Monday, September 05, 2011

Flood Damage, Stranded?

Shelburne Bay, Vermont
44 25.61 N 073 14.94 W

Last week we visited Schenectady and Rotterdam Junction.  We saw some of the flood devastation.  It was so sad to see mountains of people's spoiled possessions piled by the roads.  However, nothing we saw first hand compares to the pictures I found later.  The destruction is hard to imagine.

Erie Lock 8, (Source The Columbia Missorian)
The lock is under water between the house and the dam.

One spot we spent a lot of time at is Erie Lock 11 in Amsterdam.   We were especially fond of the Walter P Elwood  museum housed in Guy Park Manor at the lock.  The museum had lost its previous home. The museum is a jewel, more fun to visit than some of the Smithsonian Museums in D.C.   I blogged about it here.   Guy Park Manor is a wonderful mansion which has survived at that site since 1773, 3 years before the American revolution.   Here is a  NY Times article  about the destruction.  The Amsterdam Recorder also said that the water was even 5 feet deep in  Russos Restaurant across the RR tracks and highway from the museum.  The currents must have been very swift and powerful. Pictures below.

Lock 11 and Guy Park Manor,
(Source, Amterdam Recorder)
Closeup of Guy Park Manor,
(Source, NY Times)

Amsterdam, NY, Lock 11? or Lock 10?
(Source Albany Times Union)

That big thing that looks like a bridge is actually a dam.  It has steel gates that are lifted in winter to let the ice through.  Those gates appear to have been destroyed.  

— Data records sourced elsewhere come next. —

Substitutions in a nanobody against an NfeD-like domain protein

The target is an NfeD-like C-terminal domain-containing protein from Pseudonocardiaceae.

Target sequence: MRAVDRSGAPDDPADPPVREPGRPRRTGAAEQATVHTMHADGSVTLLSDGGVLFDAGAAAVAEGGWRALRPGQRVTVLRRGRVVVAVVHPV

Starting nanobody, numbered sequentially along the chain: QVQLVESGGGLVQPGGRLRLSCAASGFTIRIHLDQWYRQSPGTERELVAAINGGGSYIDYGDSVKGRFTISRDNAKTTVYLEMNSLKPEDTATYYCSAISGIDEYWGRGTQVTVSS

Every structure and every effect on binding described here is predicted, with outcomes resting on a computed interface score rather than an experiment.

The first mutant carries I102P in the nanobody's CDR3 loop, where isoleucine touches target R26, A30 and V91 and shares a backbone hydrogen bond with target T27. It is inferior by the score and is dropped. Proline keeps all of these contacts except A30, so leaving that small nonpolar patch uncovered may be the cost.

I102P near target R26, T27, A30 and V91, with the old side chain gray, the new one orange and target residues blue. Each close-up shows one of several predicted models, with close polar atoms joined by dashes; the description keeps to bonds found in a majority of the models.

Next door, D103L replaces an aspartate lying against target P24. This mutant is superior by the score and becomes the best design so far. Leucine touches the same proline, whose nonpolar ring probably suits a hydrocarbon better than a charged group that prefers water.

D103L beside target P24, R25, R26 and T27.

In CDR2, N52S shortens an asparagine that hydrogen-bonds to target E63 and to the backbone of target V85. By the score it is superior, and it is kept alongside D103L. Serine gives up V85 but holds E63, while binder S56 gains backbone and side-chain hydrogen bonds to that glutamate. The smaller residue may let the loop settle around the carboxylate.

Now, after the flood waters are gone, the river/canal has almost become a dry wash.  That is because of damaged gates at the downstream dams.  They lost the ability to control water levels in the River.  The NY Canal corporation's first priority must be to repair the dams before next spring's thaw and flood.  If they don't the ice and spring flood will damage and destroy still more.  I would not be surprised if it takes more than one year to reopen the canal for boat traffic.

As a reminder of the importance of those dams, look at the picture below.  It shows a flood gauge on the wall of a city building near the river in the Stockade section of Schenectady, NY.   Marks on the gauge show the crests of various spring floods in past years.  This flood in 2011 is almost of the top of the scale.  However, smaller signs on the wall show the floods of 1913 and 1914 which happened before completion of the modern canal and dams in 1918.

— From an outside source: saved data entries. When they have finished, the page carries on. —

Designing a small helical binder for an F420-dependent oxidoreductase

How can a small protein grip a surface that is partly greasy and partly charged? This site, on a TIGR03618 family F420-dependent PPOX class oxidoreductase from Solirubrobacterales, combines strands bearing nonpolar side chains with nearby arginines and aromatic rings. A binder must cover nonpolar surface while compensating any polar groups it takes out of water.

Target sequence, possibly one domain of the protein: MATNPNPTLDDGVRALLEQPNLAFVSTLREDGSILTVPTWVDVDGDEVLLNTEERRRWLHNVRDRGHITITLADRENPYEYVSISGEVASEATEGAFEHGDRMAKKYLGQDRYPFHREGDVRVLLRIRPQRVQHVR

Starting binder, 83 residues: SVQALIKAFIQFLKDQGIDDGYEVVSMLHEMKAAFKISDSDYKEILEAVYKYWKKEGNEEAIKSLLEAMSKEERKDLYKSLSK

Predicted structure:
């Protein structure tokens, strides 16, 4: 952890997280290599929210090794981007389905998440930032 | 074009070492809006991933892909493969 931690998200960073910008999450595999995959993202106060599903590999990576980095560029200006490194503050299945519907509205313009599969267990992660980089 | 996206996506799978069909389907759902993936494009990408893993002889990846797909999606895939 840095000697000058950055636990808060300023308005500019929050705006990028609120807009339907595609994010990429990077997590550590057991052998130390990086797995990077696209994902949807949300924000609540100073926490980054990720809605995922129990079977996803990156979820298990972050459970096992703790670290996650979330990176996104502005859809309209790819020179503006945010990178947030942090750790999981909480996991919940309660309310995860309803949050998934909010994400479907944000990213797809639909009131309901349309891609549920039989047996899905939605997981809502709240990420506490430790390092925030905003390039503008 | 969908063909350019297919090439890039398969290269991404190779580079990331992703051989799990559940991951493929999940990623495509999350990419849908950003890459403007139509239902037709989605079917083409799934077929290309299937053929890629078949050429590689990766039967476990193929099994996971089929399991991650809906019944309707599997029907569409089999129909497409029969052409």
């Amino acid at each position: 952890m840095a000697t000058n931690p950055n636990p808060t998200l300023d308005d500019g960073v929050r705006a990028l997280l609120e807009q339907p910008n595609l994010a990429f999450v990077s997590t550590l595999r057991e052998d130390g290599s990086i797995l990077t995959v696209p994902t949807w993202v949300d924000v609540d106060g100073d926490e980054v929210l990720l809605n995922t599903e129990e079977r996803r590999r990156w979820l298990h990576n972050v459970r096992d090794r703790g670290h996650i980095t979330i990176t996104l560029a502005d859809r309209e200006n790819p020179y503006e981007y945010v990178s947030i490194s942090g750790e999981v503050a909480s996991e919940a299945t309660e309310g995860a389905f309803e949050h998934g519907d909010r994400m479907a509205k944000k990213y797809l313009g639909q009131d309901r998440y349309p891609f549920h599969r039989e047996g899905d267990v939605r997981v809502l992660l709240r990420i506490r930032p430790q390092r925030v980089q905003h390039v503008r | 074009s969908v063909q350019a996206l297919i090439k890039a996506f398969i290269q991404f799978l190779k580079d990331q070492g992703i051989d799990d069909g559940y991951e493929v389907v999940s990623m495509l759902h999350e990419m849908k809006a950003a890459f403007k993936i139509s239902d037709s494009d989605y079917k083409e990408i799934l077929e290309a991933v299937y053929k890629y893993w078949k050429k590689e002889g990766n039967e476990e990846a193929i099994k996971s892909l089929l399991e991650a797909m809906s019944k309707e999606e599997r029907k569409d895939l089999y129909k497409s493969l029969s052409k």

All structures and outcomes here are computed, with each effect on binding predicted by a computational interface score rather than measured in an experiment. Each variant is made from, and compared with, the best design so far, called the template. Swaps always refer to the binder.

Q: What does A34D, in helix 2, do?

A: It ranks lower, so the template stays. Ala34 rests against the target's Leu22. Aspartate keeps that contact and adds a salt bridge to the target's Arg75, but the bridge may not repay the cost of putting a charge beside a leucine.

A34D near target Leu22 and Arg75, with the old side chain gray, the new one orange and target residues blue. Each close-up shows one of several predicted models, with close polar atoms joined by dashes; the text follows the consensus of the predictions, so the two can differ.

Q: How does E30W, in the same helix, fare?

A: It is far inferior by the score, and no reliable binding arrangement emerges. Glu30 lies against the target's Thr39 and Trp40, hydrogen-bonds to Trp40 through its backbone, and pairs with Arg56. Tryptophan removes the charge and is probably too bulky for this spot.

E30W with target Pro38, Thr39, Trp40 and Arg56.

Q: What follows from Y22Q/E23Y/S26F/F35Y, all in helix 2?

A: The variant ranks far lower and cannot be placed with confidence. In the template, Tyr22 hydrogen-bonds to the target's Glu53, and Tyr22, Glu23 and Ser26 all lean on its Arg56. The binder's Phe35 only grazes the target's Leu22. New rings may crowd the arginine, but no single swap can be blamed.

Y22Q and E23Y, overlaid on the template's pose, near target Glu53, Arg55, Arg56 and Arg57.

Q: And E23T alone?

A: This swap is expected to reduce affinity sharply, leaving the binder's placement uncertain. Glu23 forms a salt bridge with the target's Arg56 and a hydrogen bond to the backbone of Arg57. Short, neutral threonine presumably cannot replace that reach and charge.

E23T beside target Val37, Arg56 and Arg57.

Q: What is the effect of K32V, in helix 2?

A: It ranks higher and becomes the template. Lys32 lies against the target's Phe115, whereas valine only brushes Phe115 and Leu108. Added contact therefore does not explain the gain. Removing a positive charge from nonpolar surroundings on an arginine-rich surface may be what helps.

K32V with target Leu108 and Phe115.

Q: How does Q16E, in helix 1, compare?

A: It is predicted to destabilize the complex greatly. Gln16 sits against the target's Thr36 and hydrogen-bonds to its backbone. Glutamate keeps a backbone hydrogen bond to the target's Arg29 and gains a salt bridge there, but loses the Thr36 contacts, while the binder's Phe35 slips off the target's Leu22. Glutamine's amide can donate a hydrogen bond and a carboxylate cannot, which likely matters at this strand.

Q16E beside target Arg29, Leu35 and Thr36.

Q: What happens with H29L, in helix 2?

  1. Glad you and Libby are in good shape - what a mess - disaster for the area.

  2. Devastating. No other word can describe what we are seeing here more succinctly. The best we can hope for is that the neighborhood has already picked up the pieces, and drained out all the water and taken out the seepage in their homes, and hopefully have restored everything to it's former glory.